A fun way to see Naples, from coast to historic centre. The city is full of them humming all over. Beware though, road rules are basically non-existent in any part of Italy and Naples is definatley no exception. Scooters will whip and weave all over the road to get themselves out of congested traffic or around crowds. Helmets should be worn by law, though no one does; but if you're scootering around Naples for the first time not wearing one is a death wish! Hoping I haven't scared you now, mounting a scooter to see the city is a thrill and you never feel more like a local than weaving in and out of traffic yourself. The drive along the coast, with Castel dell'Ovo towering over, is especially beautiful, and getting lost in the laneways around Spaccanapoli is just magic.
6. COFFEE.
Did someone say the best in the world? Absolutely! The most local way to enjoy a coffee, or rather an espresso, is to down it while standing at the bar inside the cafè. The flavor is perfect, sweet, smooth and robust, just how good coffee should be (yes they sugar the espresso for you without asking, beware non-sugarers!). Caffè latte or cappuccino is only really enjoyed for breakfast, if that. Espresso is the go, and you will get funny looks if ordering latte, cappuccino or 'cafè americano' from midday onwards. The best place for espresso and complementing pastry? Gambrinus, standing in the same spot on via Toldeo right beside Piazza del Plebiscito since the 1800s. Its opulent, plush interior is a little sanctuary away from the hustle and bustle of the busy streets surrounding it.
7. WEATHER.
Summer is REAL summer in Naples. You will never be too hot long as you spend all your time at the beach, and in the evening enjoy the many beach dance parties popping up in coastal spots such as nearby Sorrento. A great time to see Naples is August to October. The weather in October, although technically not summer, is extremely mild and pleasant; probably the best time to laze about the beaches if you are prone to turning a shade of lobster.
8. THE COAST.
Just a relatively short drive from Naples takes you to the jewel that is the Amalfi Coast, home of Limoncello! (more on that later). Beautiful Positano is just how you would imagine an Italian beach and coastal holiday spot to be - cashed up holidaymakers relaxing on deck chairs on the pebbled beach in the sunshine, locals chatting loudly in the outside terraces of the cafes opposite, tiny stores selling everything 'lemon', clothing stores dotted around the area selling delicate, breezy pastel coloured shirts, skirts and scarves, and restaurants serving up seafood and vino - ahhh. Take a walk through the winding lanes leading you to more hidden shops - antiques, art, bags, shoes. Oh, and bring lots of cashola!
9. LIMONCELLO.
A fantastic treat when visiting Amalfi is the locally made lemon liqure. This stuff has a real kick to it, so the best way to enjoy Limoncello on a hot day is mixed with cold lemonade and lots of ice! Perfect!
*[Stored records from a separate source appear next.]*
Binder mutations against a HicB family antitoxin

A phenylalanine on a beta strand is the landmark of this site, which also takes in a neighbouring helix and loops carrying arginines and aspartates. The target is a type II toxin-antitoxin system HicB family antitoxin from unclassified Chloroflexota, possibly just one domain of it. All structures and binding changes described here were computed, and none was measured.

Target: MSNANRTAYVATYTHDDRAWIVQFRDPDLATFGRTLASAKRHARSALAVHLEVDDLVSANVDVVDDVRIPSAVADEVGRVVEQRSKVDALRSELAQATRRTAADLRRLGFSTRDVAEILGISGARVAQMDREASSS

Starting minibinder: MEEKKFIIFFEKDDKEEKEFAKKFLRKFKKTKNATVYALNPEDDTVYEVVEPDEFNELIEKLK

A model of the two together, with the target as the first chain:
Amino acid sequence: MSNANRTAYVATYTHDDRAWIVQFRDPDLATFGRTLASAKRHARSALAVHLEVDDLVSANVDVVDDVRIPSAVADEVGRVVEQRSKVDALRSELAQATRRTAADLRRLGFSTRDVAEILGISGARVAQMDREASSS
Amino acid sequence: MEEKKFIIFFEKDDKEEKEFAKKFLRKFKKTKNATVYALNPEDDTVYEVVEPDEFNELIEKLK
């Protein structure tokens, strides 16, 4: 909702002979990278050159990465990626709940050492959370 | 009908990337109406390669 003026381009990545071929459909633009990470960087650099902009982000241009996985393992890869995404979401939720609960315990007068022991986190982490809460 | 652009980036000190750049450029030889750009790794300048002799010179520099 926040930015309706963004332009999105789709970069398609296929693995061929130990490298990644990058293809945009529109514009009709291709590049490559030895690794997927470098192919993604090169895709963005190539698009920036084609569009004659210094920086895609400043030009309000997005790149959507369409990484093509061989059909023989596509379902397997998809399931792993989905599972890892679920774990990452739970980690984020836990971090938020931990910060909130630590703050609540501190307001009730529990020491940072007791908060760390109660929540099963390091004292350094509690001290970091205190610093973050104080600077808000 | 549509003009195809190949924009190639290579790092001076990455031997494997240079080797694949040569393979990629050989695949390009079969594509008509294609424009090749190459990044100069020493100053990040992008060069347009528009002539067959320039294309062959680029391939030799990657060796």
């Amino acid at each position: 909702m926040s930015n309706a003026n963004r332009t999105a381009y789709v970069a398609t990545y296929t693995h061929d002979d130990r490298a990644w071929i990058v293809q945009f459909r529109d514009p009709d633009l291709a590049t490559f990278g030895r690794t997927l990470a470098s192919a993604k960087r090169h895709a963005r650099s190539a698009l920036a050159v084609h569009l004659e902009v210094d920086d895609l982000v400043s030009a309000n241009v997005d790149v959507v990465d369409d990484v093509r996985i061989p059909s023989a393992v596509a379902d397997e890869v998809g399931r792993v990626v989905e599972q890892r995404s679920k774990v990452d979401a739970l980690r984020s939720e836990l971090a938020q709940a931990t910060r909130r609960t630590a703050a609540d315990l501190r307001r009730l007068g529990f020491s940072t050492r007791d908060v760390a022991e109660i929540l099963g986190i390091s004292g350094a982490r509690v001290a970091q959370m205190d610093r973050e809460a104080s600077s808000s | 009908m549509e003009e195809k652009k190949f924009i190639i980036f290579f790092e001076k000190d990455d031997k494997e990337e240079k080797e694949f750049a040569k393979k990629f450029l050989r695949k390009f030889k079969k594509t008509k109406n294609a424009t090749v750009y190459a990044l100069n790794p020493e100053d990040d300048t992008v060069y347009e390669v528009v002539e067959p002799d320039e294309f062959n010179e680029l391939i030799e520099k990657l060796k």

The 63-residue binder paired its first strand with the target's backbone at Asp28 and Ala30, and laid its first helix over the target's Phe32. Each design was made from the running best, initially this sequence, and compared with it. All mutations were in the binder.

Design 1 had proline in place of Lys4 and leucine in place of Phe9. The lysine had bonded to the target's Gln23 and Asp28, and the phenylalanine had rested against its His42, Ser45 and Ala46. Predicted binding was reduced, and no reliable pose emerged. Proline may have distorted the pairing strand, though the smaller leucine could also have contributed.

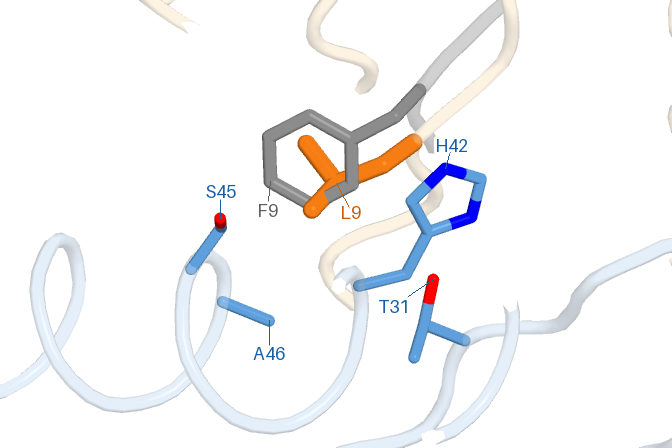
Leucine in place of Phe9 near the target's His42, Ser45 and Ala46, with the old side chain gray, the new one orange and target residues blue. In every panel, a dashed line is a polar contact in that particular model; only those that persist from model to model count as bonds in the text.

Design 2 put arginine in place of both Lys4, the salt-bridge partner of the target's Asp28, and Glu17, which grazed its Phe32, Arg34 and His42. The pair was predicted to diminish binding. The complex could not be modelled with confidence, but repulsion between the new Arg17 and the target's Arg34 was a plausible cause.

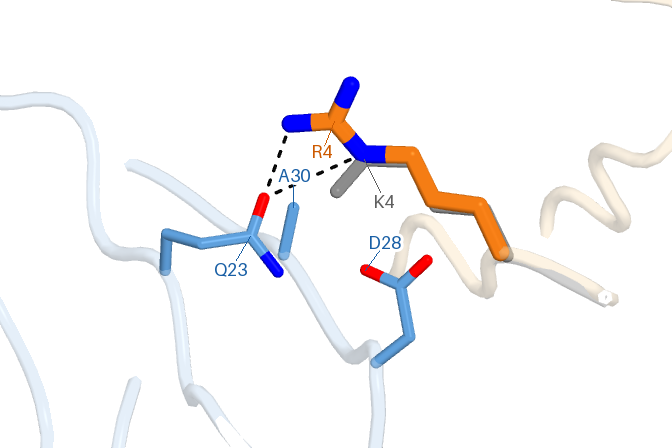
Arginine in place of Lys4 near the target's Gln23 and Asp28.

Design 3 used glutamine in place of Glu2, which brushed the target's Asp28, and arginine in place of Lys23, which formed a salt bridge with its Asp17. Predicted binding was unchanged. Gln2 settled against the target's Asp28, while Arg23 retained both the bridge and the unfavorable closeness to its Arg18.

10. LACK OF TOURIST HOARDS.
Probably scared away by the 'lonely planet' warnings of bag snatchers and Camorra. But if you stay alert as you would when visiting any big city and don't take silly chances, like carrying around a thousand dollar SLR or flashing your iPhone, you will be fine. Naples is great for the lack of the hords of tourists you encounter in Rome or Florence. You are completley immersed in the culture runing free with the locals and get to experience the REAL Italy.